--- Saved data entries ---
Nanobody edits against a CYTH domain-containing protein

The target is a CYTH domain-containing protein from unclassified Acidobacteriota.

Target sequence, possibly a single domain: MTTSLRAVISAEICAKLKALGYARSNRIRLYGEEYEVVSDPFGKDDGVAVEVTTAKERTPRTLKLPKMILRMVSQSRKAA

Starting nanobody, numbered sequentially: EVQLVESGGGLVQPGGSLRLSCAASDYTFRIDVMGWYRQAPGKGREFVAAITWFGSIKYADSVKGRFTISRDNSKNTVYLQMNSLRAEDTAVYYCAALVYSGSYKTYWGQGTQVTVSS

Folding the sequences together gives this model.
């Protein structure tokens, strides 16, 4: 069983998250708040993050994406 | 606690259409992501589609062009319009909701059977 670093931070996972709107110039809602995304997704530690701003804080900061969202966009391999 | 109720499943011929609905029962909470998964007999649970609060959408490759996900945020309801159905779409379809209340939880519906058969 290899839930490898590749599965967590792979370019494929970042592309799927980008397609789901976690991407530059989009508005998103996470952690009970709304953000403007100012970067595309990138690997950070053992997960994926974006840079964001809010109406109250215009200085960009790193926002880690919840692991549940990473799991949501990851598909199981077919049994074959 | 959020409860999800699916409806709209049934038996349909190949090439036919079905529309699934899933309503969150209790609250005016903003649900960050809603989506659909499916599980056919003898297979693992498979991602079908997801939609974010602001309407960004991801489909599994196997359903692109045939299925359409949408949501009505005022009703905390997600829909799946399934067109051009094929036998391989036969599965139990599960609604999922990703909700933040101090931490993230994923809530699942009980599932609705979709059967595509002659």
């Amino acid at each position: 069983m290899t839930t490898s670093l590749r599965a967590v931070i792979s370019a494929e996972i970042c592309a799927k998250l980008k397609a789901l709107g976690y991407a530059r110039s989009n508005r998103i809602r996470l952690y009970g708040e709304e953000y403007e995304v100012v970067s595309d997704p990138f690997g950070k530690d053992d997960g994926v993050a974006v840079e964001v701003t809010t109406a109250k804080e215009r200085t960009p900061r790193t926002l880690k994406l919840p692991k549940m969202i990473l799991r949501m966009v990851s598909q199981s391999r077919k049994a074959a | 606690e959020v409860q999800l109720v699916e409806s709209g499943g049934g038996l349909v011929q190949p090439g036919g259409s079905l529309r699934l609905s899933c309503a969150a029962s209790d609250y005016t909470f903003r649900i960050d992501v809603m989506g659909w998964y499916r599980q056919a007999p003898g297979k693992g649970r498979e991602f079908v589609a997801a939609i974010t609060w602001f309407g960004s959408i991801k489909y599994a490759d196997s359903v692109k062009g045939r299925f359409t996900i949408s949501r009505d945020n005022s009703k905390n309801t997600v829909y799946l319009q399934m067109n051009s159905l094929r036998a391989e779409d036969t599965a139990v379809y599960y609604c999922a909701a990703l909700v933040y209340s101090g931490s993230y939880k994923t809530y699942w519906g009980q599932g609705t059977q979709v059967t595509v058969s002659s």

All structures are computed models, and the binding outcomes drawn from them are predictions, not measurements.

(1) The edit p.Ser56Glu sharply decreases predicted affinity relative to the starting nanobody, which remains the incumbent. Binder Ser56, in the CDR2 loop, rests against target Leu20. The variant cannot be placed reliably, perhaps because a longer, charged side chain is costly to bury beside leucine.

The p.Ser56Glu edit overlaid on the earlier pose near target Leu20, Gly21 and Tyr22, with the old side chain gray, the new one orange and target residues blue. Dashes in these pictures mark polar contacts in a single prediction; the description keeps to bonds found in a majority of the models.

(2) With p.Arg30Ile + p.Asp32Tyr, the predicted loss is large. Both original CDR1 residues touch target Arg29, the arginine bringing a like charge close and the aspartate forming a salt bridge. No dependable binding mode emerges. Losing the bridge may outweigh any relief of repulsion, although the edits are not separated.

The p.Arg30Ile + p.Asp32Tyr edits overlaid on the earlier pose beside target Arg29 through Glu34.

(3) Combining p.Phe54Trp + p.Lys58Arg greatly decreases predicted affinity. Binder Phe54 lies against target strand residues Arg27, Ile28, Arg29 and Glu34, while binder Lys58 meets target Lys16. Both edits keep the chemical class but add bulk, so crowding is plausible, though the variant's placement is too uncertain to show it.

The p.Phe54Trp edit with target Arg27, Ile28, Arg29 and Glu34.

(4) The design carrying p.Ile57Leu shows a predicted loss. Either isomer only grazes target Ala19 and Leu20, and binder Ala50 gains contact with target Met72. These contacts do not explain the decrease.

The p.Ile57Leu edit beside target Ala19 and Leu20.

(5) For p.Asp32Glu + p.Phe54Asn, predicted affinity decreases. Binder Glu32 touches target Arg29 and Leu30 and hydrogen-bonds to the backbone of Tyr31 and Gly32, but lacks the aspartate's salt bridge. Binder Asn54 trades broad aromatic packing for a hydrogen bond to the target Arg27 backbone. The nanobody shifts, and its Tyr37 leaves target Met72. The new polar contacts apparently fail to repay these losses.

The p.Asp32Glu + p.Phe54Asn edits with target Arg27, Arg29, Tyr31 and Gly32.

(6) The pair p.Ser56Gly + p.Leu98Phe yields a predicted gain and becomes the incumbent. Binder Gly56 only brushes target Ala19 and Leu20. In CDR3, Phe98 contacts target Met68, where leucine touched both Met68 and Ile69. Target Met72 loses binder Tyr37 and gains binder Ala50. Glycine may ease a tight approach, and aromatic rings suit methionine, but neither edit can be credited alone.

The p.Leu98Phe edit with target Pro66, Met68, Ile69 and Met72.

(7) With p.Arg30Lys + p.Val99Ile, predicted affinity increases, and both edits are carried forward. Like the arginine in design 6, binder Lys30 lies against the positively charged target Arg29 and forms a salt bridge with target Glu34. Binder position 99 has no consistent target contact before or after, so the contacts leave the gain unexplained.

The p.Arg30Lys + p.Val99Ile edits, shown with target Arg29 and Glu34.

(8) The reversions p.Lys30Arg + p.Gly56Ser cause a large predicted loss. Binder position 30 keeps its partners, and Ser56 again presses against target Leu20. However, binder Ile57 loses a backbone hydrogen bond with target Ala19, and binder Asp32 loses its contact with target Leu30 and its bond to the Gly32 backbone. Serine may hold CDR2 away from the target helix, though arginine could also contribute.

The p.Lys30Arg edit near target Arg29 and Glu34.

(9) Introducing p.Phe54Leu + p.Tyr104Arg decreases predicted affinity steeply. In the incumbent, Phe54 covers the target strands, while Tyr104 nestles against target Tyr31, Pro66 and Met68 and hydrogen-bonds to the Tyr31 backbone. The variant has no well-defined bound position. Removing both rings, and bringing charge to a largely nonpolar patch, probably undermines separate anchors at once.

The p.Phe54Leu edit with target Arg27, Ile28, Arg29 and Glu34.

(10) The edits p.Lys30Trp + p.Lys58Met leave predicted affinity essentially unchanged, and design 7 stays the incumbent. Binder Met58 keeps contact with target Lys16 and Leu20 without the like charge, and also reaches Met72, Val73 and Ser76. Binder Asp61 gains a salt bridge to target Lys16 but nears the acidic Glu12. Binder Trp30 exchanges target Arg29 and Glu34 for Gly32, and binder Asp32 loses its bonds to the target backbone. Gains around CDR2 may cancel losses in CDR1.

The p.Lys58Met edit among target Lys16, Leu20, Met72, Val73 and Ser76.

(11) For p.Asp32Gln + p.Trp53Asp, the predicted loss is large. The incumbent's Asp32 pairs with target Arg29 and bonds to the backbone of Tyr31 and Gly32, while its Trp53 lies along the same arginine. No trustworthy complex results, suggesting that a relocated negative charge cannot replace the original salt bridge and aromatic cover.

--- What is needed ---
Reproduce every line from the entries that holds the word "charged".

--- Written response ---
(1) The edit p.Ser56Glu sharply decreases predicted affinity relative to the starting nanobody, which remains the incumbent. Binder Ser56, in the CDR2 loop, rests against target Leu20. The variant cannot be placed reliably, perhaps because a longer, charged side chain is costly to bury beside leucine.
(7) With p.Arg30Lys + p.Val99Ile, predicted affinity increases, and both edits are carried forward. Like the arginine in design 6, binder Lys30 lies against the positively charged target Arg29 and forms a salt bridge with target Glu34. Binder position 99 has no consistent target contact before or after, so the contacts leave the gain unexplained.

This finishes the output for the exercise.